Foto: IDM Südtirol - Alto Adige
  • “E pur (qualcosa) si muove!” Prendiamo in prestito le parole di Galileo Galilei per parlare di diversity e gender gap davanti e dietro la macchina da presa nell’industria audiovisiva. “Qualcosa” che ha a che fare con l’hashtag di protesta #OscarsSoWhite e con i nuovi parametri per essere nominati agli Academy Awards, che dal 2024 aprono all’obbligo di coinvolgere nel cast, nelle trame e nella troupe anche i gruppi sottorappresentati. O con lo scandalo che ha portato alla riorganizzazione dei Golden Globes, premio reo di non essere sufficientemente inclusivo, e la scelta adottata dalla Berlinale di diventare genderless fino alla prima sessione di valutazione del progetto Eurimages. Il fondo di sostegno culturale del Consiglio d’Europa dal 2012 supporta e promuove l’uguaglianza di genere nell’industria cinematografica europea. E nel 2024 ha annunciato il sostegno alla coproduzione – con 8.760.000 milioni euro – di 31 lungometraggi di cui 13 diretti o co-diretti da donne, il 49,54% del totale dei finanziamenti concessi.
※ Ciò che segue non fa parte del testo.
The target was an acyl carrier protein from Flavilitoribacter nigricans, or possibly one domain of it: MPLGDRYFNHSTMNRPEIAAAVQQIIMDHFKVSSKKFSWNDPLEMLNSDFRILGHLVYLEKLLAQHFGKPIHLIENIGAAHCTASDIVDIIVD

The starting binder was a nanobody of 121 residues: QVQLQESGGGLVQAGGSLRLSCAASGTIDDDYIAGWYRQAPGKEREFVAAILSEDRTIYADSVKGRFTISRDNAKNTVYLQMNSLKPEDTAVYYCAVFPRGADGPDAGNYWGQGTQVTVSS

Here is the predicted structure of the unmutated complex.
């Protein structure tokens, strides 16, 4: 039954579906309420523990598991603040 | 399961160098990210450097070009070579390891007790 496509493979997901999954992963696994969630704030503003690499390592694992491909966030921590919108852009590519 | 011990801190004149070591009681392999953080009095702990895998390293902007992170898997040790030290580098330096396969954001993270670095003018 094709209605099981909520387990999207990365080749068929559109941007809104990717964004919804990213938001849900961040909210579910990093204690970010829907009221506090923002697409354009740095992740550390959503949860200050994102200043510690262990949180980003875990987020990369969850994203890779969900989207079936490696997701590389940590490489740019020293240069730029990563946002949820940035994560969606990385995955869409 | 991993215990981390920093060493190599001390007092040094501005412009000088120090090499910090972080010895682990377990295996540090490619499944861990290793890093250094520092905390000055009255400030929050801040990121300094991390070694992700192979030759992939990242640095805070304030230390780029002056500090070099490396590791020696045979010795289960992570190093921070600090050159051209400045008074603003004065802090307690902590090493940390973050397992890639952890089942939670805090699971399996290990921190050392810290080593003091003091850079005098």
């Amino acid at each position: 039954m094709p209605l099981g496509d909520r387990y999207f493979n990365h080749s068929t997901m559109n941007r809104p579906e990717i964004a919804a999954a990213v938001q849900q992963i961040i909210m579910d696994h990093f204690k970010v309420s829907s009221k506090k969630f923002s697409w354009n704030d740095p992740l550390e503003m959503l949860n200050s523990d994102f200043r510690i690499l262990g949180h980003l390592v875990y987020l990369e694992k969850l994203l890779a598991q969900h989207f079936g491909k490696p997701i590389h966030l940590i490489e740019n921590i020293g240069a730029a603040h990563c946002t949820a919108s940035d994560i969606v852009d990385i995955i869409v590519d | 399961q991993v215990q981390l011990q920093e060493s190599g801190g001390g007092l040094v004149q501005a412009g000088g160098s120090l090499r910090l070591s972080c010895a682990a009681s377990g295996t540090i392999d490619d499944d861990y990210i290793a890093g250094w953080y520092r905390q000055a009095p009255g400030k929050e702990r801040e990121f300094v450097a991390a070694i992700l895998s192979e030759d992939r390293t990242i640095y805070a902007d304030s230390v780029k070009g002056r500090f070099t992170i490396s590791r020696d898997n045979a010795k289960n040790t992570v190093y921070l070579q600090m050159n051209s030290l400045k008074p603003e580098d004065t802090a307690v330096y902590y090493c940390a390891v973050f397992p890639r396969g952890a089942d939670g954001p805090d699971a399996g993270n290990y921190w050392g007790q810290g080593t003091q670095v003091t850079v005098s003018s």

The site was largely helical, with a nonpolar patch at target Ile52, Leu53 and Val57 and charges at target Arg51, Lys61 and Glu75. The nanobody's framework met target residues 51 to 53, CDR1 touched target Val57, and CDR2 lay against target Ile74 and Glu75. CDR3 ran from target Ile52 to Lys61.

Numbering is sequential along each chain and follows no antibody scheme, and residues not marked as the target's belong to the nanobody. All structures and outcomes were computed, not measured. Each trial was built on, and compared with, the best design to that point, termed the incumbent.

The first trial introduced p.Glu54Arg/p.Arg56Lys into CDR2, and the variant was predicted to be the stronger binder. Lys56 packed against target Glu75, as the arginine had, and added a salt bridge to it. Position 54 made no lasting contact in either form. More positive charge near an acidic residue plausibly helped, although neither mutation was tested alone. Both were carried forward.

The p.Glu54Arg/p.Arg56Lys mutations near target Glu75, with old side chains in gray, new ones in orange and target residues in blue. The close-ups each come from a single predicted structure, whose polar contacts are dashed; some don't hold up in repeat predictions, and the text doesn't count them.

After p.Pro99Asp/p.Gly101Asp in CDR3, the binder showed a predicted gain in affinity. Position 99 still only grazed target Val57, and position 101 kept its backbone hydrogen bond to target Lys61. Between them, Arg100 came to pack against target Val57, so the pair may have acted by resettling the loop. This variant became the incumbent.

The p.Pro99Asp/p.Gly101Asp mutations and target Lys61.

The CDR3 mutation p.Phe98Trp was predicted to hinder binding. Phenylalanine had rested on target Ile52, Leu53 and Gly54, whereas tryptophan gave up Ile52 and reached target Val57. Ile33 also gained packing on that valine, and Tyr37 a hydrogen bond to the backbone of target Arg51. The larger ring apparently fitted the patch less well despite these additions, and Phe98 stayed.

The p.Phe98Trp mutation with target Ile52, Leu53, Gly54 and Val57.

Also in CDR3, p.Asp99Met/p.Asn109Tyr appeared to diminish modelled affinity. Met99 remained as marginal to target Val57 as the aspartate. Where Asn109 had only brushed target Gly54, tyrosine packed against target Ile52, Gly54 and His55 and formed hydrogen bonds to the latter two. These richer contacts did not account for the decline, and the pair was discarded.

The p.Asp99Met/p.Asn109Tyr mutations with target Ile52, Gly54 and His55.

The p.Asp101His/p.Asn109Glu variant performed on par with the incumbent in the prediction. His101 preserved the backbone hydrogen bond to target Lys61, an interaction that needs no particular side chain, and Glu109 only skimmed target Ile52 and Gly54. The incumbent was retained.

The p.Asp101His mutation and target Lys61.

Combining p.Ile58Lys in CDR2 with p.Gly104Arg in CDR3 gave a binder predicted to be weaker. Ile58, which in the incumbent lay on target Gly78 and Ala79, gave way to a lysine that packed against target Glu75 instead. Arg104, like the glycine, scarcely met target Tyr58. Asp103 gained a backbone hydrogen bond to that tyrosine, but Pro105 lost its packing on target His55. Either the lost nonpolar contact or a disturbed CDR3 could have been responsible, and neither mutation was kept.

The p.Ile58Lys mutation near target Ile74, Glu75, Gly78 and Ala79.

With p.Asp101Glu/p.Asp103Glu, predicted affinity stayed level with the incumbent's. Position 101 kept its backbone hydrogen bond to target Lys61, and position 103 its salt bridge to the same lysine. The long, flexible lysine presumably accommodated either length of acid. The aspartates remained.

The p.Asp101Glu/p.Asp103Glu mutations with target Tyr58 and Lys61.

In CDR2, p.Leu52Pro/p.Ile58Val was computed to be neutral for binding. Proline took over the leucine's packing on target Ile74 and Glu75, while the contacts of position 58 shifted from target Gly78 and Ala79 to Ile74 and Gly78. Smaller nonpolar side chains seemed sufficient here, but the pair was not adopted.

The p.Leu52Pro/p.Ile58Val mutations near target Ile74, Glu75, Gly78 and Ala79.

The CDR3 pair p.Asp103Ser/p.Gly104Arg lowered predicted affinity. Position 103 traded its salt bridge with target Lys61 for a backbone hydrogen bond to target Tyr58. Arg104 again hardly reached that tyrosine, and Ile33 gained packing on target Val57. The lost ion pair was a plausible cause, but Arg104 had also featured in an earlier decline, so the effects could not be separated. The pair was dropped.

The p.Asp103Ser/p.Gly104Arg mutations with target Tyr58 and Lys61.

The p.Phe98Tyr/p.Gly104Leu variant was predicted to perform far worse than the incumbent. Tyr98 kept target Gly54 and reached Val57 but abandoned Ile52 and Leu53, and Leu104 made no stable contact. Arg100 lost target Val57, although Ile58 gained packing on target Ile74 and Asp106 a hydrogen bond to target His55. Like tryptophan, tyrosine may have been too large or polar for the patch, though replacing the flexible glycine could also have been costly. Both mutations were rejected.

    Anche se reduci dal più grande e recente successo al botteghino mondiale ottenuto da Barbie di Greta Gerwig – 1,4 miliardi di dollari di incasso e otto nomination agli Oscar – la strada è ancora in salita e lastricata di ostacoli. Se nel 2014, secondo l’Hollywood Diversity Report stilato annualmente dall’University of California, la percentuale di registe donne nominate agli Academy era del 4,1% contro il 95,9% degli uomini, dieci anni dopo il quadro generale non è così cambiato con il 14,7% di registe donne contro l’85,3% di registi uomini. Secondo il World Economic Forum’s Global Gender Gap Report 2023 ci vorranno 131 anni per raggiungere la piena parità. Questa strada in salita, però, non si limita solo alle donne, ma a tutte le minoranze – BIPOC (Black, Indigenous, and People of Colour, ndr), LGBTQIA+, disabili – che faticano a trovare voce e spazio, lontano da pregiudizi, in un’industria che dovrebbe essere lo specchio della società multisfaccettata in cui viviamo. Sull’onda di questo lento cambiamento sono numerosi i professionisti e le realtà che operano quotidianamente con un obiettivo comune: cambiare lo status quo. Non solo con la teoria ma, soprattutto, con la pratica grazie a una serie di strumenti volti a formare il profilo dell‘industria audiovisiva di domani.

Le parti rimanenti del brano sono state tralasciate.